· 1 min read

Memphis Rib Tips Sandwich

Smoked rib tips with sauce on white bread.

The rib tips sandwich is the one Memphis barbecue sandwich where the eater is expected to work for it, because the meat is still attached to cartilage and the sandwich does not pretend otherwise. Rib tips are the knobby strip trimmed off the bottom of a spare rib slab when it is cut to a St. Louis shape, full of fat, connective tissue, and soft cartilage rather than a single clean bone. Smoked low over wood until they are tender, sauced, and piled onto plain white bread, they make a sandwich that is half eaten by hand and half negotiated with the teeth. That is the defining trait: this is rib meat off the bone but not off the gristle, served on bread that exists mostly to soak the sauce and catch what falls.

The craft is in the cut and the smoke. Rib tips are an off-cut, which is the whole appeal: heavily marbled, collagen-rich, and cheap, they reward a long, slow cook that breaks the connective tissue down into something soft and gelatinous while the fat bastes the meat from inside. They are usually cut into bite-length chunks before or after the smoke so they can be piled rather than carved. The sauce is the tangy tomato-and-vinegar Memphis style, applied to coat the chunks and to soak into the bread underneath. Plain white sandwich bread is the deliberate choice over a bun: it is structurally weak by design, meant to be a soft mitt that absorbs sauce and fat and holds the tips together for as long as it lasts, which is not long. The cartilage stays in, and part of the texture is the soft chew of it against the rendered meat.

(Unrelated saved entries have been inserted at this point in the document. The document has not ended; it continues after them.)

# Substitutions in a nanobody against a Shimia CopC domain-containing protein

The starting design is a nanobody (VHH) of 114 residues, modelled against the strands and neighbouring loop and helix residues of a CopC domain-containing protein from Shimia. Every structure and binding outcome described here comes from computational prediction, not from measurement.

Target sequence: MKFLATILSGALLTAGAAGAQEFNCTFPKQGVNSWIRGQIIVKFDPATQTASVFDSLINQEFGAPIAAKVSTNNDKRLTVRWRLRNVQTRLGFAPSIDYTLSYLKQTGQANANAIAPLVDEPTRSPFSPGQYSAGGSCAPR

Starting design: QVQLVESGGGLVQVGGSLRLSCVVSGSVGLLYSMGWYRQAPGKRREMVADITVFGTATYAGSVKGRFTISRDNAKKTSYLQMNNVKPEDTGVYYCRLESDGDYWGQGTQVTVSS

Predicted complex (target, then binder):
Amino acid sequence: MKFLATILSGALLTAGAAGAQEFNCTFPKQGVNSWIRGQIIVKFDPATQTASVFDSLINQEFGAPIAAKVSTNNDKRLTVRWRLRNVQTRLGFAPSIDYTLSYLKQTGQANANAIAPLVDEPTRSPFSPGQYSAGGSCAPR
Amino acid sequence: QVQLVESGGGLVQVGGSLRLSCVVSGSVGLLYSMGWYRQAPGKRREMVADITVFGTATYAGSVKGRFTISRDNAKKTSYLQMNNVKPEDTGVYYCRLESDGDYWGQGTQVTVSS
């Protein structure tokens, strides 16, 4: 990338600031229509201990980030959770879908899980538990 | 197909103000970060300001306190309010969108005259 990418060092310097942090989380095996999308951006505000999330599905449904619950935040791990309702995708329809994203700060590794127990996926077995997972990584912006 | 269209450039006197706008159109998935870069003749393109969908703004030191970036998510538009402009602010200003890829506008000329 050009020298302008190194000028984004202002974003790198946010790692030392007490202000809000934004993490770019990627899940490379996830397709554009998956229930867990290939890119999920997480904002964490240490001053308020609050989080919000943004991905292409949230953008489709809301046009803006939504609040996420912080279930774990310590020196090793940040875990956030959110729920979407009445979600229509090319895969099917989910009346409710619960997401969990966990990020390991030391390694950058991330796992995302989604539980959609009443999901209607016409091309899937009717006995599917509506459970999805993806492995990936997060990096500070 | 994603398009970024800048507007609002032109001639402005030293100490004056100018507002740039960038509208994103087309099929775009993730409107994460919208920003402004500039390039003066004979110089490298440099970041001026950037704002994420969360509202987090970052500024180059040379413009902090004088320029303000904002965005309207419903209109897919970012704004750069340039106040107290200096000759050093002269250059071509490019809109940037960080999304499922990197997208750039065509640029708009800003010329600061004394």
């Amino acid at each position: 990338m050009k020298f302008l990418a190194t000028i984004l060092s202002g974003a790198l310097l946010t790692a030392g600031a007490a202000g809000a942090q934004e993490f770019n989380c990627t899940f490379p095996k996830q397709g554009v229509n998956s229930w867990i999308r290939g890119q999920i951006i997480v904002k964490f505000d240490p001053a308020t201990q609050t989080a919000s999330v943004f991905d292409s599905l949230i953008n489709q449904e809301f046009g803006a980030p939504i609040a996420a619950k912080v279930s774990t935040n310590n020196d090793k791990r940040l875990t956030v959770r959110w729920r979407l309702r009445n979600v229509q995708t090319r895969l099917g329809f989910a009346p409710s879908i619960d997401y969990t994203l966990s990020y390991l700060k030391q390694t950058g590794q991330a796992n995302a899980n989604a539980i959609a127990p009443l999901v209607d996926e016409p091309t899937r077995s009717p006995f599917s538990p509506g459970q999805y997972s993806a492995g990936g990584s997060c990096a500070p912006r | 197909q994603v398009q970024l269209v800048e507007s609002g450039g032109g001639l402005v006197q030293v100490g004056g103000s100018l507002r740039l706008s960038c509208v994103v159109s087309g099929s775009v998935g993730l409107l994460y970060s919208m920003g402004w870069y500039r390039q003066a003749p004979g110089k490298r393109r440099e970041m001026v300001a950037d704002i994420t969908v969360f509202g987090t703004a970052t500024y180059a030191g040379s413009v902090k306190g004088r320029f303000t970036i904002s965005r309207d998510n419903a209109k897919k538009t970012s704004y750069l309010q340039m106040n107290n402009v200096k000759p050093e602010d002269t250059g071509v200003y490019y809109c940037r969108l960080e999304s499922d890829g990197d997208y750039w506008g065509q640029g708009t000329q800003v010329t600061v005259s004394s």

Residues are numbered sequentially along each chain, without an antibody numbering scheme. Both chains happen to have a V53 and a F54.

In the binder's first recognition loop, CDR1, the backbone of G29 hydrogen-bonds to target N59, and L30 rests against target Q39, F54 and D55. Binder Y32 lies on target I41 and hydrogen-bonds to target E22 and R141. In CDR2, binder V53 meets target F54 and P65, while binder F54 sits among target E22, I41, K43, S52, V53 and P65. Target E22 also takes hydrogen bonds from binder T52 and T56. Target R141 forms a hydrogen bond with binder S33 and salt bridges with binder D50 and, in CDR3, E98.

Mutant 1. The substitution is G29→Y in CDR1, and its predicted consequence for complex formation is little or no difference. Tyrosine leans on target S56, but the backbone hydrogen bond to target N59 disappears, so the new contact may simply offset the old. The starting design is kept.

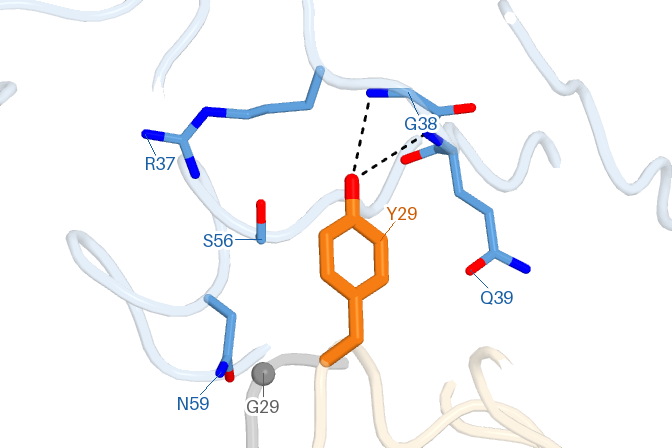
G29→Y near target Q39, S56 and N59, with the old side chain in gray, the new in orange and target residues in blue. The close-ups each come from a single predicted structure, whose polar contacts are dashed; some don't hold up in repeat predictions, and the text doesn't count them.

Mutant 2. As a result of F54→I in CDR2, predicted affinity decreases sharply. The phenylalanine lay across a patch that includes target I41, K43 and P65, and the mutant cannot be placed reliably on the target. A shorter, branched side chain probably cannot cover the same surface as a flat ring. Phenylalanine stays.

The variations are small. A drier build leans on the rub and skips most of the sauce; a hotter sauce sharpens the finish; some shops serve the tips on a bun for a sturdier handle, which trades the soaked-bread character for portability. Pickles and a slice of raw onion sometimes ride along for acid and crunch. The Memphis pulled-pork-and-slaw sandwich, the eastern Carolina whole hog, the Lexington shoulder, and the Kansas City burnt ends are all distinct builds with their own rules, and each of those deserves its own article rather than being crowded in here.